4 minute read

Her Story

Lauren Guin on Shifting Perspectives

Photography by Rich Smith

My 20s were filled with amazing accomplishments and wonderful memories accompanied by complete heartbreak and an abundant amount of grief. I thought surely, after watching my favorite person on earth succumb to a four-year battle with cancer and then going through a divorce at 26 while living hours away from my family, I had endured enough hardship for a while. My Mawmaw was not only my closest friend but my hero. It was astonishing to watch her go through all the pain and suffering of chemo treatments to finally be told, “There’s nothing we can do.”

But to see her stay positive and still give glory to God forever changed my perspective.

I went on to get married, but the honeymoon phase faded fast. I found myself alone quite often and was eventually served divorce papers. My ex-husband told me that he just couldn’t envision himself throwing a ball in the front yard with kids. What a painful way to end a marriage.

I was ready for some good news, or at least no news at all. So when I met my now husband, all I could see were good times ahead. On our second date, he casually talked about wanting to be a dad and how he had always seen himself throwing a ball in the front yard with kids. It really put things into perspective for me, and I had never been happier. God knew exactly what he was doing, and it wasn’t long before we were married.

Fast forward several months, and I was pregnant with our baby boy. We were over the moon to find out about our blessing.

What I thought had been a typical pregnancy quickly changed when I was about eight months pregnant. I had been told numerous times that I had a perfect, healthy baby. But all of a sudden, we were at the high-risk doctor staring at the ultrasound and were told “Your son has spina bifida. He’s not going to walk. He will need a wheelchair. He’s not going to have any bowel or bladder function.”

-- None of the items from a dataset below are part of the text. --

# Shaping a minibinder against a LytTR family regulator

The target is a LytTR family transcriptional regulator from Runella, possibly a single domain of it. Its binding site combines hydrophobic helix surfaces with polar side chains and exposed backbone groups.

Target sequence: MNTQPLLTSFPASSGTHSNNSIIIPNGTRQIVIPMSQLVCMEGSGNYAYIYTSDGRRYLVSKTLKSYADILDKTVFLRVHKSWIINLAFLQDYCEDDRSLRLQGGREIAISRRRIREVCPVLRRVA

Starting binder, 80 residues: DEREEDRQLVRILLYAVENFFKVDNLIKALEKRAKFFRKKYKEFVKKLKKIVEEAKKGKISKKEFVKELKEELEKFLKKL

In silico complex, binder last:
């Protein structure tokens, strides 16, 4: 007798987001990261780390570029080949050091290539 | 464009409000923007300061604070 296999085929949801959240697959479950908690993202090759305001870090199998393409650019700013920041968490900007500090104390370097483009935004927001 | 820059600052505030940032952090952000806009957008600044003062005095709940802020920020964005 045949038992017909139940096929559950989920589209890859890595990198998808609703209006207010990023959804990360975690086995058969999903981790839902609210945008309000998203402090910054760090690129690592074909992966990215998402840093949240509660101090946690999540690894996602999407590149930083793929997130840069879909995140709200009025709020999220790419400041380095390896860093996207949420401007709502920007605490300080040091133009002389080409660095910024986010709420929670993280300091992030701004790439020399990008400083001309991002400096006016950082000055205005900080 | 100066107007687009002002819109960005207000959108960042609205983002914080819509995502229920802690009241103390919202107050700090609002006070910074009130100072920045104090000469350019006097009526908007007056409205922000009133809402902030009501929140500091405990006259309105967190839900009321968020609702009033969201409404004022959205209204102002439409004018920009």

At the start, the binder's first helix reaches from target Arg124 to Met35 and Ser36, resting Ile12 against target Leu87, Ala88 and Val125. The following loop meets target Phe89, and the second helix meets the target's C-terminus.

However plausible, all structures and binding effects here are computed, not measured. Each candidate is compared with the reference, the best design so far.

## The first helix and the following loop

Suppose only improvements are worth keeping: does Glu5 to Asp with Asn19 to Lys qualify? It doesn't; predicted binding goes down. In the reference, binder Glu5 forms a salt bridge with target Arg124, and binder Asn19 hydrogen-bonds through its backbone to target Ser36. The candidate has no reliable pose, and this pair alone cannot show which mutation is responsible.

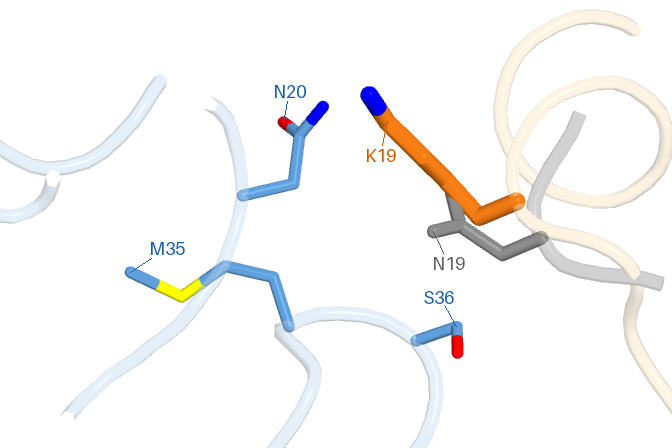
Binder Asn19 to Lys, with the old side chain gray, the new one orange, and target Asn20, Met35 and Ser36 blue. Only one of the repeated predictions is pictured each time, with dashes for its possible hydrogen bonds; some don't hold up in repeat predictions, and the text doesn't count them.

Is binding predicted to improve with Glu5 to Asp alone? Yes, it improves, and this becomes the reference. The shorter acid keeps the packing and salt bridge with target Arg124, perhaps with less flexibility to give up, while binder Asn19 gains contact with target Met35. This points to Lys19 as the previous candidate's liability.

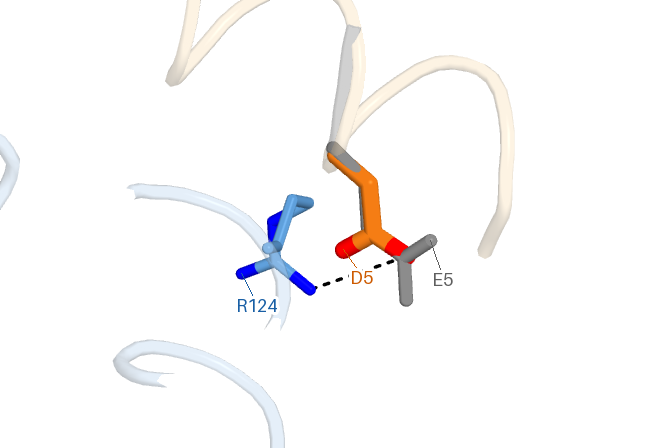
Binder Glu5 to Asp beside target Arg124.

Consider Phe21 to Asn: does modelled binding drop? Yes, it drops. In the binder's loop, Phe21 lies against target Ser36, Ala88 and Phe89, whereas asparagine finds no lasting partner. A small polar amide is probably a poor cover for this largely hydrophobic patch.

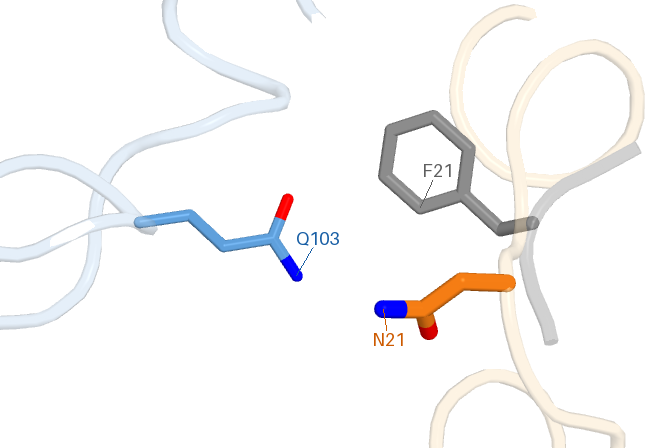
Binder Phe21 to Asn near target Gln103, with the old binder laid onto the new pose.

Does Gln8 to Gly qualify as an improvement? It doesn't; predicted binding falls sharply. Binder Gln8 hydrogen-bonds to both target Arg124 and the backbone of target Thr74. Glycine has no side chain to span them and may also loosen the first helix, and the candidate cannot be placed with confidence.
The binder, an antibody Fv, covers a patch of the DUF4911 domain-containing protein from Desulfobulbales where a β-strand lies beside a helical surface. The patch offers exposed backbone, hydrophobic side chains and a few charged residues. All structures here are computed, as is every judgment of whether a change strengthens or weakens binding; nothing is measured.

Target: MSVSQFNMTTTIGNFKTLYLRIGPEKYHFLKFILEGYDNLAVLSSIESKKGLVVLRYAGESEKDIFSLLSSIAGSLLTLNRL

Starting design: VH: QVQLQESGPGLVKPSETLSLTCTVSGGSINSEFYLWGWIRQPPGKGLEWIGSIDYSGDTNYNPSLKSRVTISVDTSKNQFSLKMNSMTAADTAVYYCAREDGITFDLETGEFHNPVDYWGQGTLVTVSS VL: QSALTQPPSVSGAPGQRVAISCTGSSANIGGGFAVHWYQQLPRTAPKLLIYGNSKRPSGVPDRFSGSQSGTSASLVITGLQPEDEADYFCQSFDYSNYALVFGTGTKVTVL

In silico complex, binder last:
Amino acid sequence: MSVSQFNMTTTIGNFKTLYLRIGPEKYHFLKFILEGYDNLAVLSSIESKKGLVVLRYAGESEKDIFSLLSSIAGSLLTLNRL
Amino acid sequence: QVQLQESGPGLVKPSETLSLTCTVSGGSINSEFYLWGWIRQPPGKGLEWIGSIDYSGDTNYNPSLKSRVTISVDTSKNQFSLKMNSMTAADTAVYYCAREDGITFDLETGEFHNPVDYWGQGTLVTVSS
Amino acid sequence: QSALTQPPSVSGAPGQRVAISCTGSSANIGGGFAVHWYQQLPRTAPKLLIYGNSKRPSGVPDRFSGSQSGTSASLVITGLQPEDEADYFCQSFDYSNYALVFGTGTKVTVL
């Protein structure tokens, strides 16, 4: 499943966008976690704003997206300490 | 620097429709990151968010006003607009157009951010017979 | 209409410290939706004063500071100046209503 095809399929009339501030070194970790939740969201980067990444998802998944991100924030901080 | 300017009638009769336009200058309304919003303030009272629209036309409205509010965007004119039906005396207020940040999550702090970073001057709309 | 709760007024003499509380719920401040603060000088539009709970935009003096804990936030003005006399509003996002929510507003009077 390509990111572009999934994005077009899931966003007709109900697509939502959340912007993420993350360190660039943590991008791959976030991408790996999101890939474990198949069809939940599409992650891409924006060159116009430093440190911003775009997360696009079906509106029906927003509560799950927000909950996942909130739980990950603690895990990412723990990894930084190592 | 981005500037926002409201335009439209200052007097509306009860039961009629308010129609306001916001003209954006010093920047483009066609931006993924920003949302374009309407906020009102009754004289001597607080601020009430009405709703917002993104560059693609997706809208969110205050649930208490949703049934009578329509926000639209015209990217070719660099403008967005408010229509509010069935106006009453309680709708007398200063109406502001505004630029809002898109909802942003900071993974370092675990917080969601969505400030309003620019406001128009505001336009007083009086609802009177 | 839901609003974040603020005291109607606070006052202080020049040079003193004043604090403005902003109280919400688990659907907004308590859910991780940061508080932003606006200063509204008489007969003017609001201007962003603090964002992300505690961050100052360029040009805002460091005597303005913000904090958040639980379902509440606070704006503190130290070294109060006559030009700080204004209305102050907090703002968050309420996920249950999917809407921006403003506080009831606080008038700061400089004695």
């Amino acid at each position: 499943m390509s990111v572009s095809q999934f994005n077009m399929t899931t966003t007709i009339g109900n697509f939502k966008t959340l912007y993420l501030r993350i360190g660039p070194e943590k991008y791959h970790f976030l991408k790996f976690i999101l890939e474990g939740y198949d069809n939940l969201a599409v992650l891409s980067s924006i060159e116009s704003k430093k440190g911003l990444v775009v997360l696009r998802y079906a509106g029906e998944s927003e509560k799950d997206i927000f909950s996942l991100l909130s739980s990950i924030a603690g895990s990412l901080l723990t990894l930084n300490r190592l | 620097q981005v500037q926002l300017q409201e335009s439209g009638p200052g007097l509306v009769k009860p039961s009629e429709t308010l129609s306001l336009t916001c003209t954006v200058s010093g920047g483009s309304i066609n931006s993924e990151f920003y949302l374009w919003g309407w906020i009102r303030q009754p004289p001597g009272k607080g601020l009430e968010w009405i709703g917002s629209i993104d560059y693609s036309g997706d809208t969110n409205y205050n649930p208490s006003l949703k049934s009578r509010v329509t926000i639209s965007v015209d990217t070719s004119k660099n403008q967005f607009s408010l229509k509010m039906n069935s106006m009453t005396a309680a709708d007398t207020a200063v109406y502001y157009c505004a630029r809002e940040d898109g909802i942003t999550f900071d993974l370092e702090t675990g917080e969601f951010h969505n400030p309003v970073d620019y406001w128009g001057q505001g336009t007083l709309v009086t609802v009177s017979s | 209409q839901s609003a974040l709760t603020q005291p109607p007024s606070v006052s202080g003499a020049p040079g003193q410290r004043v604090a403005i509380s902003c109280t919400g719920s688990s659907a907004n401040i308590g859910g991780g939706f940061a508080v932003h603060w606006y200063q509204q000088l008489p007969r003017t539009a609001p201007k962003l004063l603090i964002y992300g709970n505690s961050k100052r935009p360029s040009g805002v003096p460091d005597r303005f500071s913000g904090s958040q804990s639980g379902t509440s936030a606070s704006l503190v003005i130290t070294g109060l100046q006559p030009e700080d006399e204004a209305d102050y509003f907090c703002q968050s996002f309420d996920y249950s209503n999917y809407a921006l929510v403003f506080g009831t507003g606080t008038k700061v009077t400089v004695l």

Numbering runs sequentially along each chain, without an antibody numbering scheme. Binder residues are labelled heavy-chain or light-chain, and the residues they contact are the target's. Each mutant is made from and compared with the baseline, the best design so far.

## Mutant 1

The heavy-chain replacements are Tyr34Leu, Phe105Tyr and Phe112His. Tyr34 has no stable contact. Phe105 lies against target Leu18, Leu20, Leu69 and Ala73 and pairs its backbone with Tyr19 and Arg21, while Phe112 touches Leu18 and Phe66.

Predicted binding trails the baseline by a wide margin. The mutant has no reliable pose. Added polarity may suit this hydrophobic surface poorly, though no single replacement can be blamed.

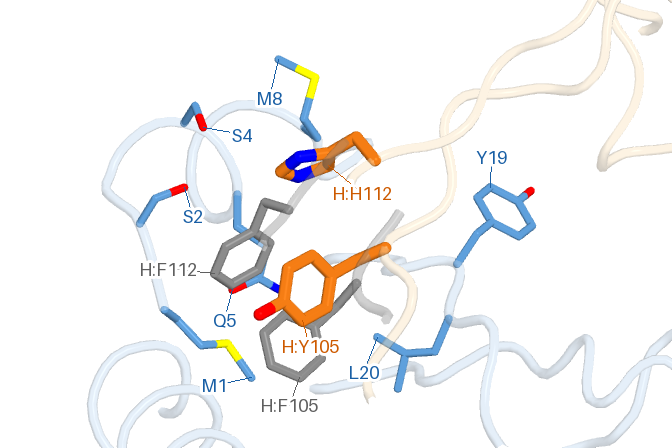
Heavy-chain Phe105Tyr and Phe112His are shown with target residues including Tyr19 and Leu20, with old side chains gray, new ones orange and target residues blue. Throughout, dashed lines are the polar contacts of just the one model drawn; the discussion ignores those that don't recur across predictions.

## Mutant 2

It became all about perspective once again. I could either label myself as the poor special needs mom, or I could change my perspective with “I get to do this” rather than “I’ve got to do this.”

When my brother found out our son was going to need surgery right out of the womb and would possibly never walk, he was so angry. I remember him saying, “You’ve already been through so much. Why would this happen to you?”

My amazing husband had the best response - “Why not us?” If anyone could handle special needs parenting, it was us. I am an occupational therapist and my husband is a first responder, so we knew our son Eli would have a great combination to help him every step of the way.

Unfortunately, I was still subjected to questions like “Did you take your prenatal vitamins?” and I’ve gotten my share of comments from people apologizing because I ‘drew the unlucky straw.’ I always take the opportunity to tell them in fact, it is quite the opposite. My child is perfect, and I’m blessed to be his mom. I did mourn the child I thought I would have and had to forgive myself for feeling responsible, like somehow it was my fault that this happened. But I remembered how important perspective is.

So, when I went to my husband to propose the calling I felt for us to become foster parents, he thoughtfully asked, “Why us?” (along with a lot of what-ifs.) I remembered his answer to my brother and said, “Why not us?” We are already special needs parents, and these kids have their own needs that we could help meet. Our foster care journey began, and now 10 kids have come and gone in our home. It has not been easy. We have endured so much heartbreak and the system is broken, but every child has been a blessing. To know just a small glimpse of what these kids have been through in their short time on earth really changes your outlook.

It’s been said before, “For every challenge, there is an opportunity to learn and grow.” Eli is now three years old and is the most loving, entertaining, and determined child. Watching a toddler navigate life while also being paraplegic is so humbling. I am also expecting a baby girl in July and couldn’t be happier to watch our family grow. I know more challenges will come, but my positive perspective will remain the same.